16-Oct-2014 Source: GWAAC
After a big fundraising campaign and support from members of the public Great Western Air Ambulance Charity have today received their new helicopter.
The Eurocopter 135 will replace the current helicopter, an aging Bolkow, enabling the charity to transform the care they are able to offer to patients.
The Movin’ On Up campaign was launched to raise the £250,000 needed to secure the additional lease for six months.
Thanks to the generosity of the public the target was met, and the new helicopter has arrived at the base in Filton.
Upgrading to the EC 135 will mean that the advanced Critical Care service that operates in the region will be carried out in a helicopter that is compatible with the high standard of medical care and interventions that the team provide.
The EC 135 will include an extra seat, meaning that if a child is airlifted we will be able to take a parent with them.
This extra seat will also allow us to train our new paramedics and doctors.
Currently we are not able to land on the BRI or the Gloucester Royal helipads, but with our new helicopter we will be able to, allowing us greater hospital access across the region.
The EC 135 is also side loading, which will reduce the amount of time it takes to load patients.
With the Bolkow patients are loaded through the back, a process that can take up to 20 minutes.
To keep the new helicopter in the air GWAAC now need to raise £2million a year – and so we need the support of the public even more than ever.

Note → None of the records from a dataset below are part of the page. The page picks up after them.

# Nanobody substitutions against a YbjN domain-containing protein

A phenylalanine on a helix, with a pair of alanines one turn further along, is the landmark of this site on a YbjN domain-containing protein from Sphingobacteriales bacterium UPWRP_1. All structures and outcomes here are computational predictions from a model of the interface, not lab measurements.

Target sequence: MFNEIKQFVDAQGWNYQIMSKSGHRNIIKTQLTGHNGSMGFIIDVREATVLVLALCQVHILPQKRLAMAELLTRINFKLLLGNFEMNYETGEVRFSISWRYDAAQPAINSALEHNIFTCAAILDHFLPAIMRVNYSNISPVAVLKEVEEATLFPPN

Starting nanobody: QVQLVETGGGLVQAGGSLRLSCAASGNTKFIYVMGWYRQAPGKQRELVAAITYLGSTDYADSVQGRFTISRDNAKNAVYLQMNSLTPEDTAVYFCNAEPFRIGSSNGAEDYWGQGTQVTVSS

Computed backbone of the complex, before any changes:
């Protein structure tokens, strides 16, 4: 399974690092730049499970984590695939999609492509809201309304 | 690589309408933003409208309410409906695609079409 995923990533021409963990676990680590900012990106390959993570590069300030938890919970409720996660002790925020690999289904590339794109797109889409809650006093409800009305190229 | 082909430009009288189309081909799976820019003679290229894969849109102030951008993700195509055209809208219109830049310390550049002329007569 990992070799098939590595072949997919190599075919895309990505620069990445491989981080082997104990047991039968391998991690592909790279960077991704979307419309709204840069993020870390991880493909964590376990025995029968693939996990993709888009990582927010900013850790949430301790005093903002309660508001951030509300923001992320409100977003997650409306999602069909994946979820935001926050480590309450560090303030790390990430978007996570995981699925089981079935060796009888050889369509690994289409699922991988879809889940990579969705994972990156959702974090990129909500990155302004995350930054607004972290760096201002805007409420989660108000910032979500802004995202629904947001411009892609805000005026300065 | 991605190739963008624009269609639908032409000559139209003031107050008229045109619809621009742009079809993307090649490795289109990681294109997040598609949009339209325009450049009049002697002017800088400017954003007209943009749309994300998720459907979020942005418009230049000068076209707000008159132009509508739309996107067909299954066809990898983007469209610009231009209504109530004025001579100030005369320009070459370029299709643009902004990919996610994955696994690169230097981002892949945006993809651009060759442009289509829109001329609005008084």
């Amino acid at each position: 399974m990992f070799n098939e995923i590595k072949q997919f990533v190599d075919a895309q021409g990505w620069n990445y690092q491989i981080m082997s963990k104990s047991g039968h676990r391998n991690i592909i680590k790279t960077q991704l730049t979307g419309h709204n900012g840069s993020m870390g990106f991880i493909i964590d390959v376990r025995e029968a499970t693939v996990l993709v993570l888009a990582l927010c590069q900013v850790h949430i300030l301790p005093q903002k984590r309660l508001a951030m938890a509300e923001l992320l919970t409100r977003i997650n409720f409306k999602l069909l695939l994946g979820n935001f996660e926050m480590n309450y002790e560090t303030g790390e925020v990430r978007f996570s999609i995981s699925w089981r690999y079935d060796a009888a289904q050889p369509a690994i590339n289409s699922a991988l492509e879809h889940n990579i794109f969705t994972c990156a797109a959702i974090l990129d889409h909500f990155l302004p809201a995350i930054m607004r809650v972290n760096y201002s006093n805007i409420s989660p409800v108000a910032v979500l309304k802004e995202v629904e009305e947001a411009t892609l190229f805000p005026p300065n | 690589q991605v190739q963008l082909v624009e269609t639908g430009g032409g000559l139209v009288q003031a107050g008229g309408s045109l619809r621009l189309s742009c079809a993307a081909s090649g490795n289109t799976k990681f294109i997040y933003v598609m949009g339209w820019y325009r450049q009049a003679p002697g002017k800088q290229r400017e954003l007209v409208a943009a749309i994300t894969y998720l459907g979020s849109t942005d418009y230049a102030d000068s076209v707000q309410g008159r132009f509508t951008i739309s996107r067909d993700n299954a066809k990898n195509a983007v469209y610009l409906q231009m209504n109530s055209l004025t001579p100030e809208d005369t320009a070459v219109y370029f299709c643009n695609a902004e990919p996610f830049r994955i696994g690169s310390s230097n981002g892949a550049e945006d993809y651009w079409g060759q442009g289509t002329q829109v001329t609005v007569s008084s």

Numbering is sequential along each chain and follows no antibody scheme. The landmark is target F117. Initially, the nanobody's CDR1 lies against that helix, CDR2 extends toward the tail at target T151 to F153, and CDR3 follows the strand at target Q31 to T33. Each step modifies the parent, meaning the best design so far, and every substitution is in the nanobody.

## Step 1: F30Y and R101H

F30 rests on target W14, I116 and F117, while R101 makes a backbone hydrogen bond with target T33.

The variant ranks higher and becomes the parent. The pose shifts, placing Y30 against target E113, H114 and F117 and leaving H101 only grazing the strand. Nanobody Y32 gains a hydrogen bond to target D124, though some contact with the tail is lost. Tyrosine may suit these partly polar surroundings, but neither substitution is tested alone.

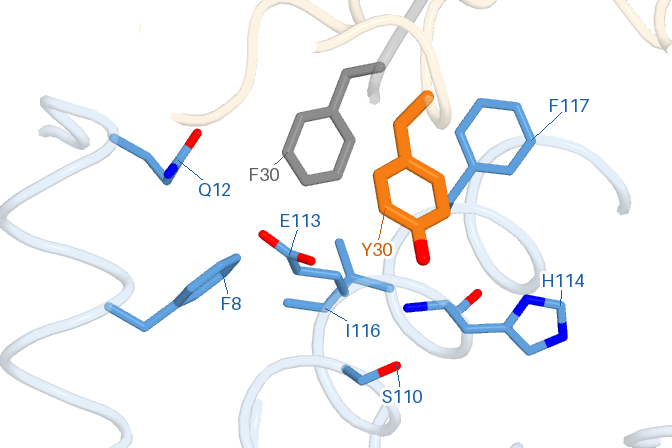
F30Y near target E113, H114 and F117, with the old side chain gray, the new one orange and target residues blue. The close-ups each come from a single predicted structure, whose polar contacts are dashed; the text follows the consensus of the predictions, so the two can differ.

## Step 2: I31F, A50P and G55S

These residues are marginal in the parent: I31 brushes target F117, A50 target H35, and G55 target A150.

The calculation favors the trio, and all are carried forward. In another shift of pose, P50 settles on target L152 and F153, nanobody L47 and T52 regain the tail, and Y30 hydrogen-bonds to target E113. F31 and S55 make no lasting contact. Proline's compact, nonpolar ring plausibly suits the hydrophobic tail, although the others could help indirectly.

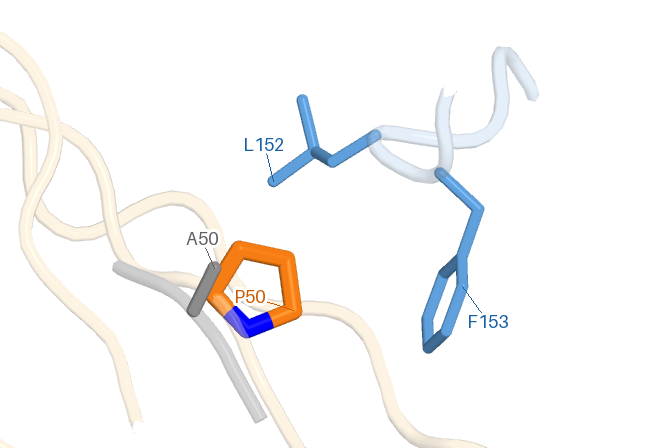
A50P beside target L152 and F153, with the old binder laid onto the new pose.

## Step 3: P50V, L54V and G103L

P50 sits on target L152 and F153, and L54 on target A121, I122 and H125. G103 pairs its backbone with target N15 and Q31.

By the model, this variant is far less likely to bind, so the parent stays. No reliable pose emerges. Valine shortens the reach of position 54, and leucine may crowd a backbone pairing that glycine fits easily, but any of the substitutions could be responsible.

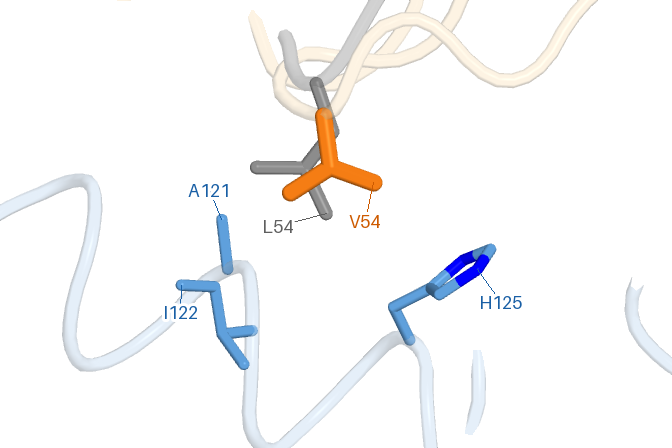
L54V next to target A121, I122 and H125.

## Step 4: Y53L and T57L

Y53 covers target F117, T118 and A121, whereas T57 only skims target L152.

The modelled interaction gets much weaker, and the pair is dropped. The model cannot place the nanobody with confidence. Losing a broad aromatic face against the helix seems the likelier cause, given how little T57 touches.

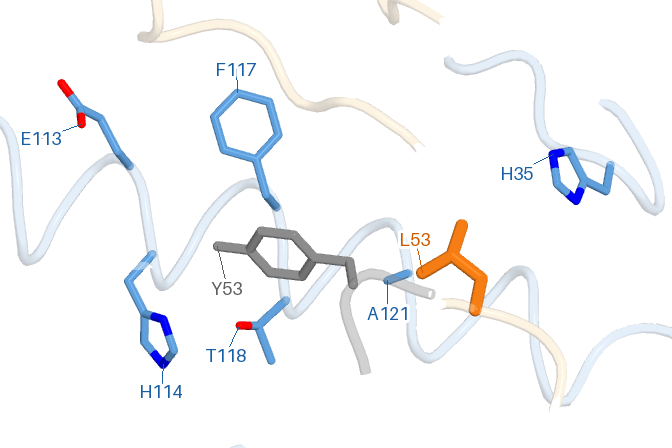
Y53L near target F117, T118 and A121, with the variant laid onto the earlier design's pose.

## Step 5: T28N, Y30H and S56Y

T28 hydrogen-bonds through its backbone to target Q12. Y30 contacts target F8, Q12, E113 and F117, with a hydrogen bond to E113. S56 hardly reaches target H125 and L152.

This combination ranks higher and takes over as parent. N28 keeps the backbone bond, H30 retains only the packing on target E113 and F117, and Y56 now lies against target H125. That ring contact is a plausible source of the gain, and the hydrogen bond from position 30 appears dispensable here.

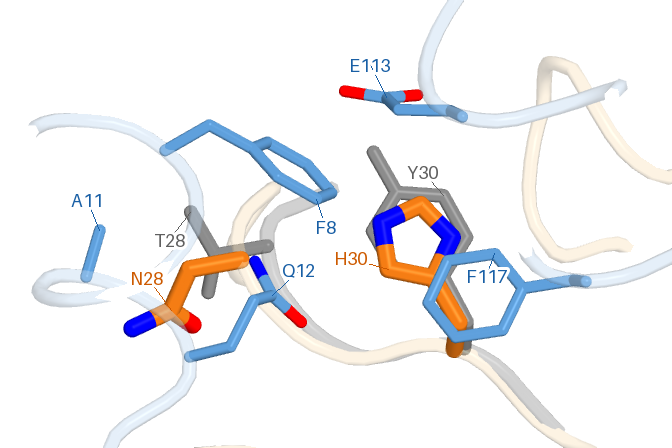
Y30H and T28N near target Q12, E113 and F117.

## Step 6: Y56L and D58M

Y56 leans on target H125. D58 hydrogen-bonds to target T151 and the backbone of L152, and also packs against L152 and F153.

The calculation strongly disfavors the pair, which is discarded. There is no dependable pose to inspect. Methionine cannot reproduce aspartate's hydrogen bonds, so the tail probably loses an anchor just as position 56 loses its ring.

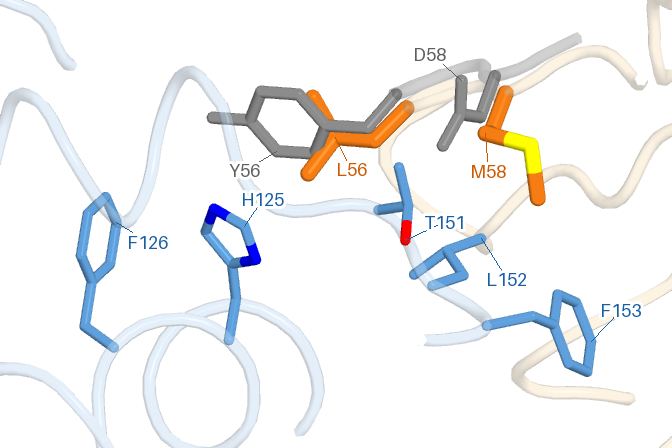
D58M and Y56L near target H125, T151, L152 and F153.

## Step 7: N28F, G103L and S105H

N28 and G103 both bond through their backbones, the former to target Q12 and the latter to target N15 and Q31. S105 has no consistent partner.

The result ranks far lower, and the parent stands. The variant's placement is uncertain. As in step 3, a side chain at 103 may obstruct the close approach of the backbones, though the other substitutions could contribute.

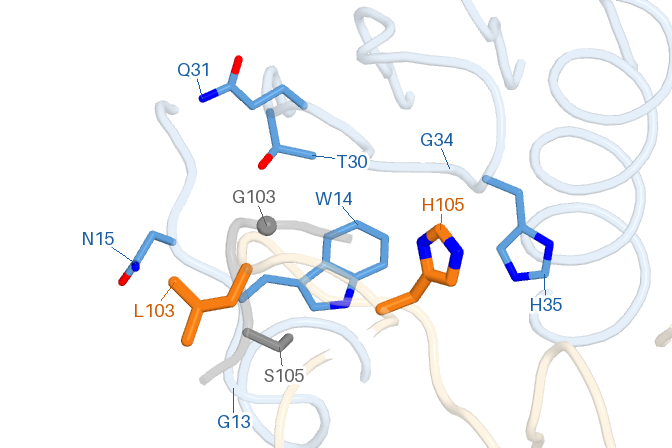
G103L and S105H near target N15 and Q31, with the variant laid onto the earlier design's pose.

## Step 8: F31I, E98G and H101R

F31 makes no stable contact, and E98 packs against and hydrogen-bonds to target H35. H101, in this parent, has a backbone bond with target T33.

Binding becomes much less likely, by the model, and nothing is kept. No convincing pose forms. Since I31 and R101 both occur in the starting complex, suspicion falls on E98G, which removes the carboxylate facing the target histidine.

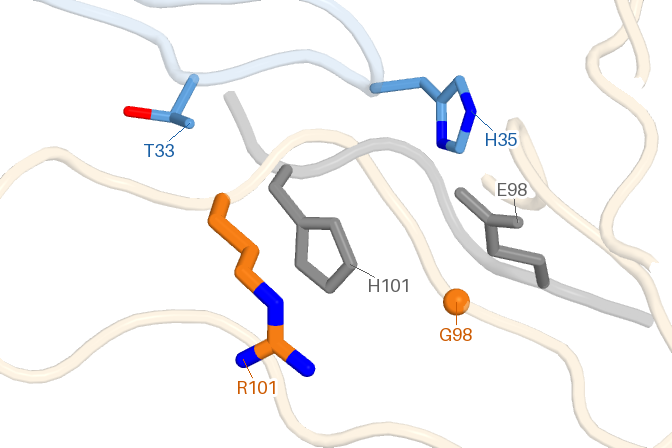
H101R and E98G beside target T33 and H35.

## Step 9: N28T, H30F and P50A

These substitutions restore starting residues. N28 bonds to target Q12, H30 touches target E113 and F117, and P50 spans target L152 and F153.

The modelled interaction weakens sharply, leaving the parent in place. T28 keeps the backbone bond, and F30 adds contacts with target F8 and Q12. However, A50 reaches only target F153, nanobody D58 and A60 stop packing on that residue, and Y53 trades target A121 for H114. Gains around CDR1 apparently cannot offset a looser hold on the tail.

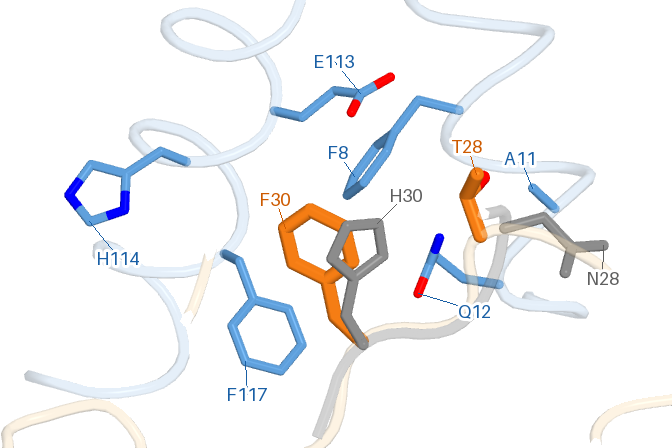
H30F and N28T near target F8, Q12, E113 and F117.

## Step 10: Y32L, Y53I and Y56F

People can donate via our website www.gwaac.com, or by texting HELI13 £2 (or any amount) to 70070.
GWAAC works to the gold standard Critical Care Model, which means rushing a critical care paramedic and critical care doctor to the scene.
Essentially we are a flying Accident and Emergency Department, bringing the hospital to the patients.
The team fly seven days a week, 365 days a year and attend more than 100 incidents per month.
We provide one of the busiest air ambulances in the UK.
Within five minutes of a 999 call to our base the aircraft is in the air, and no more than 20 minutes later the team are anywhere within the region that we cover.
This means that one patient in five – a patient otherwise expected to die – survives.
The GWAAC helicopter is based in Filton, just north of Bristol, and is part of the regional 999 emergency response service.
We receive no funding from the Government or the National Lottery, which means we rely entirely on the generosity of the people we serve to continue operating.